BMC Geriatr. 2021 Jan 7;21(1):22. doi: 10.1186/s12877-020-01968-z.
Predicting incidence of long-term care insurance (LTCI) certification in the short term is of increasing importance in Japan. The present study examined whether the Kihon Checklist (KCL) can be used to predict incidence of LTCI certification (care level 1 or higher) in the short term among older Japanese persons.
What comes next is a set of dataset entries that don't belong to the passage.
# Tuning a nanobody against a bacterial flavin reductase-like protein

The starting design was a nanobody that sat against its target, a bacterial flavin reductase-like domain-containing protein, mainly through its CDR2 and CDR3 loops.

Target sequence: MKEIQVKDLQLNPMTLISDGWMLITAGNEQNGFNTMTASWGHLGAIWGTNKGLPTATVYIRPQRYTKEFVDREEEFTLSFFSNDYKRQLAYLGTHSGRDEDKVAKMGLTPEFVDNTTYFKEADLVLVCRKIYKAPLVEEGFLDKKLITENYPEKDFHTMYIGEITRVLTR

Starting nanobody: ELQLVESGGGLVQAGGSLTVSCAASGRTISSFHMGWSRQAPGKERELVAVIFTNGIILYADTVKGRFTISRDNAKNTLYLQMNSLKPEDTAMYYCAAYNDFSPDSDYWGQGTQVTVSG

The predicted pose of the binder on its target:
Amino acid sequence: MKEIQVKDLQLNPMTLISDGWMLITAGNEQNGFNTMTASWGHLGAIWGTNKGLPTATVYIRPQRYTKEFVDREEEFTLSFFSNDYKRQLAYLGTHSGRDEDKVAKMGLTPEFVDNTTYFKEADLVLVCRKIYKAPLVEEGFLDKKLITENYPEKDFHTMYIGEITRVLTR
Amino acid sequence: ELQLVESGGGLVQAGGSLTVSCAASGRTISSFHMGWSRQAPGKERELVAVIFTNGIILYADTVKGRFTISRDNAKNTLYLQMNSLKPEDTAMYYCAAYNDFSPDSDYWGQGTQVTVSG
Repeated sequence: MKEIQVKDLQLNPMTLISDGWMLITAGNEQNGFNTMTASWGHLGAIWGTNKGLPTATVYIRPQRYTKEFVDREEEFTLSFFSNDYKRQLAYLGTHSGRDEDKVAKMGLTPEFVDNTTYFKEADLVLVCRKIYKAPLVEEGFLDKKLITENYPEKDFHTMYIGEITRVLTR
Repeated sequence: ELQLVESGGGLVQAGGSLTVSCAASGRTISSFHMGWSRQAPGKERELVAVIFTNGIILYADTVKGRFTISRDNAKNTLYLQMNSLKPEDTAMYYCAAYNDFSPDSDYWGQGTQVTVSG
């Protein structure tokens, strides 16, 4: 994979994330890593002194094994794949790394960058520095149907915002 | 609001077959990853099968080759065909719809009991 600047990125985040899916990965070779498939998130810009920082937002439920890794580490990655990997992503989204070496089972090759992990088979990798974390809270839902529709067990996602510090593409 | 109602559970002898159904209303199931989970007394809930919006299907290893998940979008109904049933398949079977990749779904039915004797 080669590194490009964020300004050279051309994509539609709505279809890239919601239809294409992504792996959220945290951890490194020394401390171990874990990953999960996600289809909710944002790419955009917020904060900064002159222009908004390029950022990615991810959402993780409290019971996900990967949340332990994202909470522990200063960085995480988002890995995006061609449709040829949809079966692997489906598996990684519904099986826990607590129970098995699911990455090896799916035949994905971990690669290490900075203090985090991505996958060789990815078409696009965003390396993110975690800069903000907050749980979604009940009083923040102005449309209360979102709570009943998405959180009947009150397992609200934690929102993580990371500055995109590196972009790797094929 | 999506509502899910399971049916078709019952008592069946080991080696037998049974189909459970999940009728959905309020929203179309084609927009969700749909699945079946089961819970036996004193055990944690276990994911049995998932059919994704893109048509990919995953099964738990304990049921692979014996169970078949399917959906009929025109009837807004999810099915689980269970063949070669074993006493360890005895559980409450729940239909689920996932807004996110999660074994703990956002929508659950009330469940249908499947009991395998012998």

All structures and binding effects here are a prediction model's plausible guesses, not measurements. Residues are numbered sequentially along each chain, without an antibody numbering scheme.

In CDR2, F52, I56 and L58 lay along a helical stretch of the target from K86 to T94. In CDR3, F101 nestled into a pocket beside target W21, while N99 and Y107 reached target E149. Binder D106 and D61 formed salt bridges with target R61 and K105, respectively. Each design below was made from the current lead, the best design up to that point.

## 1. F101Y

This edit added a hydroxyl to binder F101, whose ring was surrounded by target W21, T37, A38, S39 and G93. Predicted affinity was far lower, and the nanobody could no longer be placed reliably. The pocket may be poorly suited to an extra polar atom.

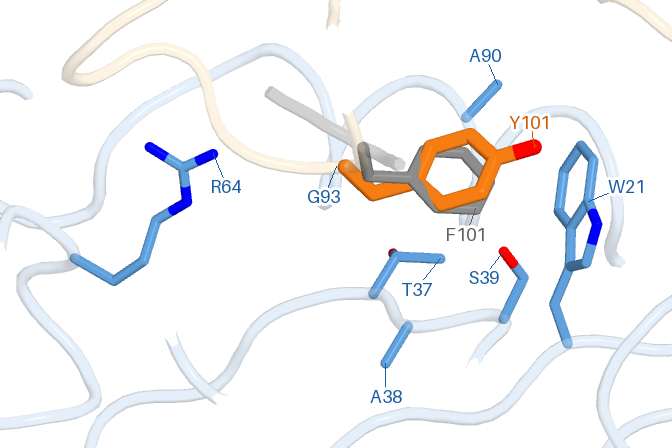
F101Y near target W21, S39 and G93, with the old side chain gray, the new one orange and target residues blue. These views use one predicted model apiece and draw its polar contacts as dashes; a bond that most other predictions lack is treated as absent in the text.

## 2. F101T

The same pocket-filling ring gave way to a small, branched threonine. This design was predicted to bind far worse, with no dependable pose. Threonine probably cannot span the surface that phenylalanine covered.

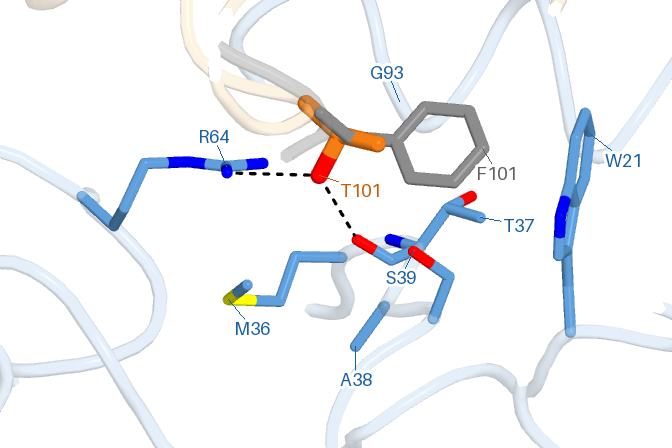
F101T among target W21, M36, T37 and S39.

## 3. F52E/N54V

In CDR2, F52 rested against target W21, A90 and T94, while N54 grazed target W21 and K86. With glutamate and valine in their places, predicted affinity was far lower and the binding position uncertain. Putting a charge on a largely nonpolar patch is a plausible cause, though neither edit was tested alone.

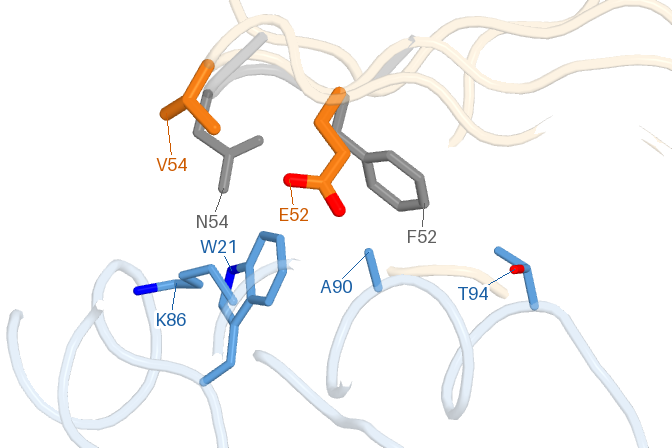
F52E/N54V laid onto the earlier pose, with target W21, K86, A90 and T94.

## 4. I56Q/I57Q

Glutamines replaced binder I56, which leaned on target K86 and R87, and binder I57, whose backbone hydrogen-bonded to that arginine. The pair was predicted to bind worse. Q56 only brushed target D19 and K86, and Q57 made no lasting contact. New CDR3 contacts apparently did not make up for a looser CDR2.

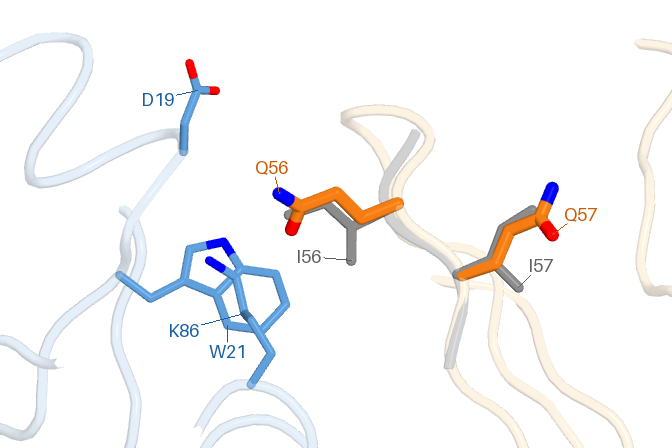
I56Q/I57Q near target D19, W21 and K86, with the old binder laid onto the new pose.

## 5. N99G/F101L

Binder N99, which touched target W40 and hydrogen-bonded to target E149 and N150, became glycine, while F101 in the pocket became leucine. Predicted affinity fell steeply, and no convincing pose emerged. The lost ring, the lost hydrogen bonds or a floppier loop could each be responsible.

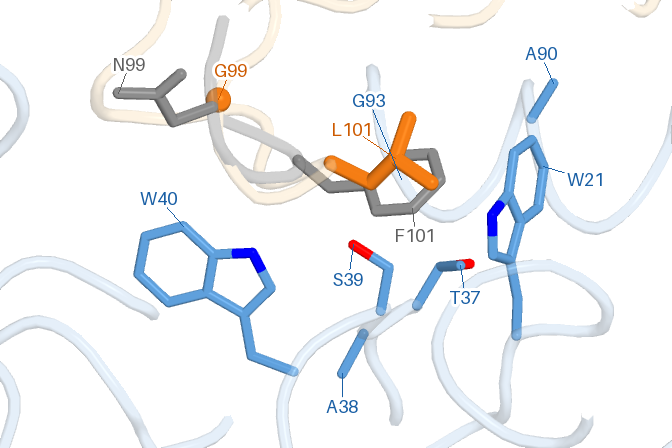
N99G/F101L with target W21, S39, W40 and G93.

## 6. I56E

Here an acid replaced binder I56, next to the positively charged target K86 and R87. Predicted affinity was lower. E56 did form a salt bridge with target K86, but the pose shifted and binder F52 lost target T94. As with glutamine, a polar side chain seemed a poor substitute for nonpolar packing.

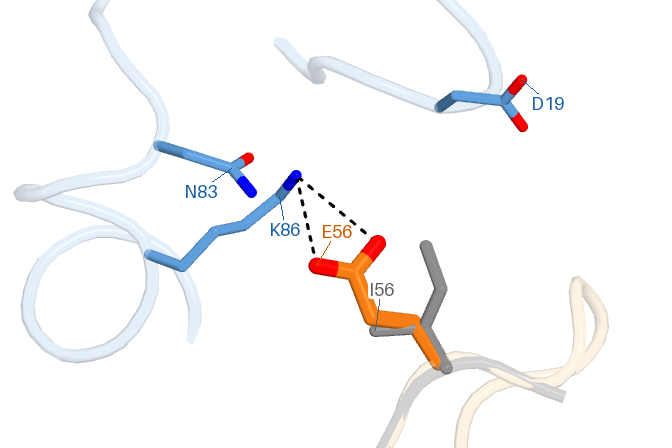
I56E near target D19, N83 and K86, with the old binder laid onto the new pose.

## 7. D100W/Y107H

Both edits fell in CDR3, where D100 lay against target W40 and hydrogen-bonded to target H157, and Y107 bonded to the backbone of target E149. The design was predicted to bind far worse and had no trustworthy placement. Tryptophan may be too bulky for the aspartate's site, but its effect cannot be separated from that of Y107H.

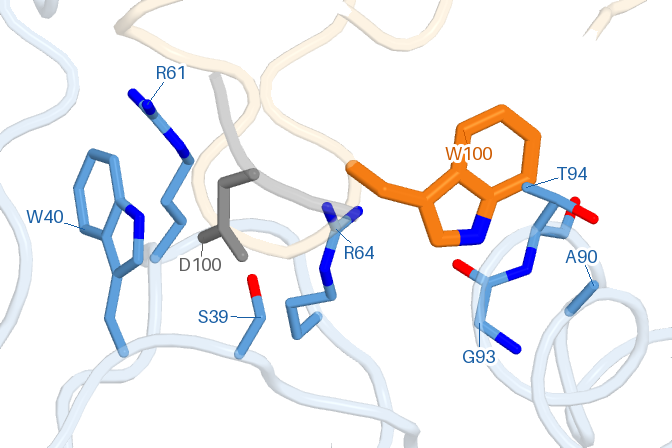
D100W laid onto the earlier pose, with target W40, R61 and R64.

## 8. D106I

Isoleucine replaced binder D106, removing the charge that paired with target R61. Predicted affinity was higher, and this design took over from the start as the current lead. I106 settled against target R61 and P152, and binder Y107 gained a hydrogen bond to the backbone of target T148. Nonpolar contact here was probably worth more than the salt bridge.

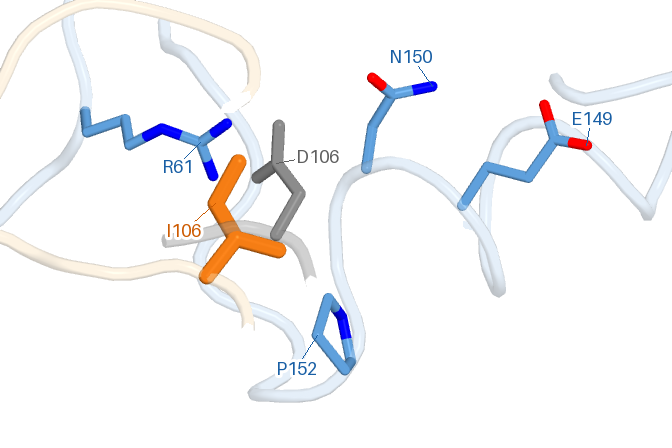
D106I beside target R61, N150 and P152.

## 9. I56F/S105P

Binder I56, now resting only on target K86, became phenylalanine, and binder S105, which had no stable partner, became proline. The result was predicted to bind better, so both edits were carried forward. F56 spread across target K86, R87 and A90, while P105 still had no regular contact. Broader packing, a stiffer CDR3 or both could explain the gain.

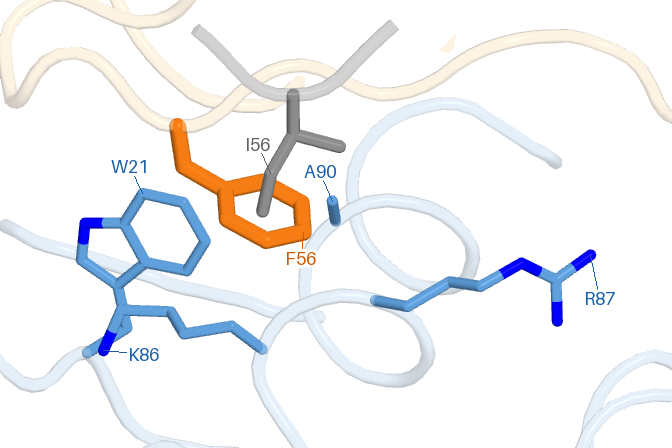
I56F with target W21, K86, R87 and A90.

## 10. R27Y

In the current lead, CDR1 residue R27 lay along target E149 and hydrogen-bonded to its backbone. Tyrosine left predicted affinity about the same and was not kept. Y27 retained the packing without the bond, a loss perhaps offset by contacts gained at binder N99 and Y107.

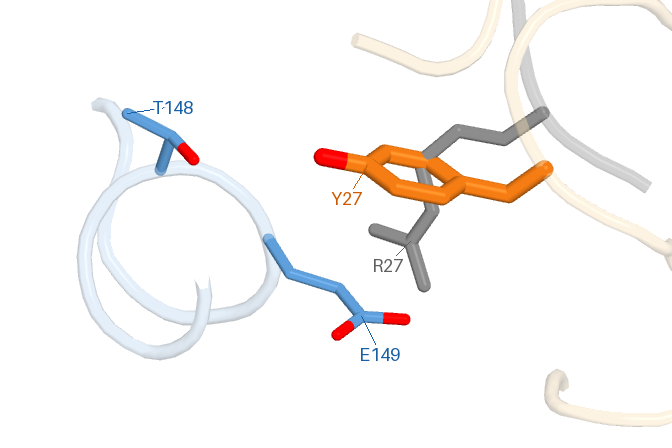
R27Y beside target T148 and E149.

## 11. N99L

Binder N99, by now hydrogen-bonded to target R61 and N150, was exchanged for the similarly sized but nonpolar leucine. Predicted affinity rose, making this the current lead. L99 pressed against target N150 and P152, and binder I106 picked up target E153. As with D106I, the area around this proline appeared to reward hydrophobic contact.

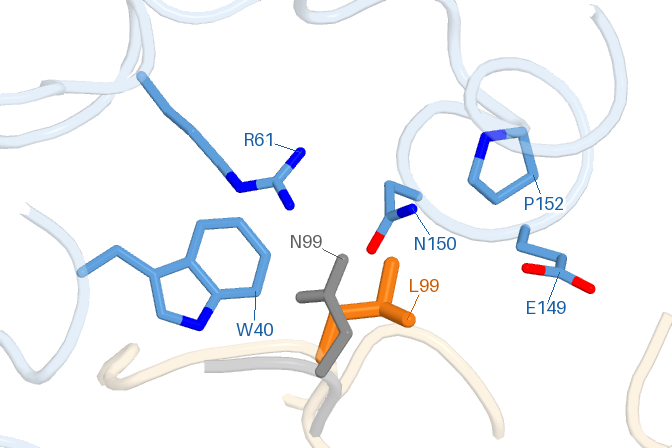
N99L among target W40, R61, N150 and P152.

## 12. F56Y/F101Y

In 2015, the local government in Tokyo, Japan, distributed the KCL to all individuals older than 65 years who had not been certified as having a disability or who had already been certified as requiring support level 1-2 according to LTCI system. We also collected LTCI certification data within the 3 months after collecting the KCL data. The data of 17,785 respondents were analyzed. First, we selected KCL items strongly associated with incidence of LTCI certification, using stepwise forward-selection multiple logistic regression. Second, we conducted receiver operating characteristic (ROC) analyses for three conditions (1: Selected KCL items, 2: The main 20 KCL items (nos. 1-20), 3: All 25 KCL items). Third, we estimated specificity and sensitivity for each condition.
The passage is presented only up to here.